#### Data excerpts
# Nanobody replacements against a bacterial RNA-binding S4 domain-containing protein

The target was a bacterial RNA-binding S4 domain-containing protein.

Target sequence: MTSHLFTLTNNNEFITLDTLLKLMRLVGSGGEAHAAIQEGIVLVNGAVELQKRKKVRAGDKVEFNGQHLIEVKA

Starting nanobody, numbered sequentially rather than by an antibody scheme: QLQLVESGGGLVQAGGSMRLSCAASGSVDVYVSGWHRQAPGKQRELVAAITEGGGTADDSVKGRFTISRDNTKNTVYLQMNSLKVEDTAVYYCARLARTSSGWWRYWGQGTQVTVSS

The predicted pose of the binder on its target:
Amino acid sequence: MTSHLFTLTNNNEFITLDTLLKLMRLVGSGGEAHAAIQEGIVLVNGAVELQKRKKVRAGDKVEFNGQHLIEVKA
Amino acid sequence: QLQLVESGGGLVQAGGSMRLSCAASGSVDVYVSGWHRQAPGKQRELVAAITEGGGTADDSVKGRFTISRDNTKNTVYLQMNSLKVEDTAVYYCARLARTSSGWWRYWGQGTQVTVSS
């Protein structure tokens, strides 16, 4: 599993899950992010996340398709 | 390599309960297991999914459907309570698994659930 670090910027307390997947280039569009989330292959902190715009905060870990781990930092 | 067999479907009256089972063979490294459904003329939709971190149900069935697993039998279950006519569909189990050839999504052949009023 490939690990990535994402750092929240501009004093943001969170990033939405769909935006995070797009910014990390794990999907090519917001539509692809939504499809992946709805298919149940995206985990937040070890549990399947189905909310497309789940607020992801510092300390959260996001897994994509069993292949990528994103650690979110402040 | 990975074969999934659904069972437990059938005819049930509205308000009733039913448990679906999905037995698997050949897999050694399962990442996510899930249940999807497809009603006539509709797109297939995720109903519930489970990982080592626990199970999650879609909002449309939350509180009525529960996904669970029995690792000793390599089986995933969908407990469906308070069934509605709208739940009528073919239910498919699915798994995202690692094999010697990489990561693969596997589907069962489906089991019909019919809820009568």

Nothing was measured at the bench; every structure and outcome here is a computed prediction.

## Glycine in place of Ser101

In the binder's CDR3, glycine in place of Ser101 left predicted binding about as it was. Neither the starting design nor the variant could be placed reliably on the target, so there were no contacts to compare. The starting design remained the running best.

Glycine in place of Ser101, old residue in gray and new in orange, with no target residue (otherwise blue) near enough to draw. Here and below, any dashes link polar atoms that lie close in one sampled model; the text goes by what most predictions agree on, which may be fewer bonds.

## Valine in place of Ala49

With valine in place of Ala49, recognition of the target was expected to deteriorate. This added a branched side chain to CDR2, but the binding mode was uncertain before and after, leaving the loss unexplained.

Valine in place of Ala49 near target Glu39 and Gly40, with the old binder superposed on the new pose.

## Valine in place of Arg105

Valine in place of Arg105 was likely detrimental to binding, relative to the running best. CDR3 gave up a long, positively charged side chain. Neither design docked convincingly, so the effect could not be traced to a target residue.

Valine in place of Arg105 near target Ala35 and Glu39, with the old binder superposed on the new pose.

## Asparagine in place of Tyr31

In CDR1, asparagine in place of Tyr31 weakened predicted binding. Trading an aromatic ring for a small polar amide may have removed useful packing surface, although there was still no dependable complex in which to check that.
########
**About this task:** Output every record in full, exactly as it was given.

**Completed exercise:**
# Nanobody replacements against a bacterial RNA-binding S4 domain-containing protein

The target was a bacterial RNA-binding S4 domain-containing protein.

Target sequence: MTSHLFTLTNNNEFITLDTLLKLMRLVGSGGEAHAAIQEGIVLVNGAVELQKRKKVRAGDKVEFNGQHLIEVKA

Starting nanobody, numbered sequentially rather than by an antibody scheme: QLQLVESGGGLVQAGGSMRLSCAASGSVDVYVSGWHRQAPGKQRELVAAITEGGGTADDSVKGRFTISRDNTKNTVYLQMNSLKVEDTAVYYCARLARTSSGWWRYWGQGTQVTVSS

The predicted pose of the binder on its target:
Amino acid sequence: MTSHLFTLTNNNEFITLDTLLKLMRLVGSGGEAHAAIQEGIVLVNGAVELQKRKKVRAGDKVEFNGQHLIEVKA
Amino acid sequence: QLQLVESGGGLVQAGGSMRLSCAASGSVDVYVSGWHRQAPGKQRELVAAITEGGGTADDSVKGRFTISRDNTKNTVYLQMNSLKVEDTAVYYCARLARTSSGWWRYWGQGTQVTVSS
């Protein structure tokens, strides 16, 4: 599993899950992010996340398709 | 390599309960297991999914459907309570698994659930 670090910027307390997947280039569009989330292959902190715009905060870990781990930092 | 067999479907009256089972063979490294459904003329939709971190149900069935697993039998279950006519569909189990050839999504052949009023 490939690990990535994402750092929240501009004093943001969170990033939405769909935006995070797009910014990390794990999907090519917001539509692809939504499809992946709805298919149940995206985990937040070890549990399947189905909310497309789940607020992801510092300390959260996001897994994509069993292949990528994103650690979110402040 | 990975074969999934659904069972437990059938005819049930509205308000009733039913448990679906999905037995698997050949897999050694399962990442996510899930249940999807497809009603006539509709797109297939995720109903519930489970990982080592626990199970999650879609909002449309939350509180009525529960996904669970029995690792000793390599089986995933969908407990469906308070069934509605709208739940009528073919239910498919699915798994995202690692094999010697990489990561693969596997589907069962489906089991019909019919809820009568």

Nothing was measured at the bench; every structure and outcome here is a computed prediction.

## Glycine in place of Ser101

In the binder's CDR3, glycine in place of Ser101 left predicted binding about as it was. Neither the starting design nor the variant could be placed reliably on the target, so there were no contacts to compare. The starting design remained the running best.

Glycine in place of Ser101, old residue in gray and new in orange, with no target residue (otherwise blue) near enough to draw. Here and below, any dashes link polar atoms that lie close in one sampled model; the text goes by what most predictions agree on, which may be fewer bonds.

## Valine in place of Ala49

With valine in place of Ala49, recognition of the target was expected to deteriorate. This added a branched side chain to CDR2, but the binding mode was uncertain before and after, leaving the loss unexplained.

Valine in place of Ala49 near target Glu39 and Gly40, with the old binder superposed on the new pose.

## Valine in place of Arg105

Valine in place of Arg105 was likely detrimental to binding, relative to the running best. CDR3 gave up a long, positively charged side chain. Neither design docked convincingly, so the effect could not be traced to a target residue.

Valine in place of Arg105 near target Ala35 and Glu39, with the old binder superposed on the new pose.

## Asparagine in place of Tyr31

In CDR1, asparagine in place of Tyr31 weakened predicted binding. Trading an aromatic ring for a small polar amide may have removed useful packing surface, although there was still no dependable complex in which to check that.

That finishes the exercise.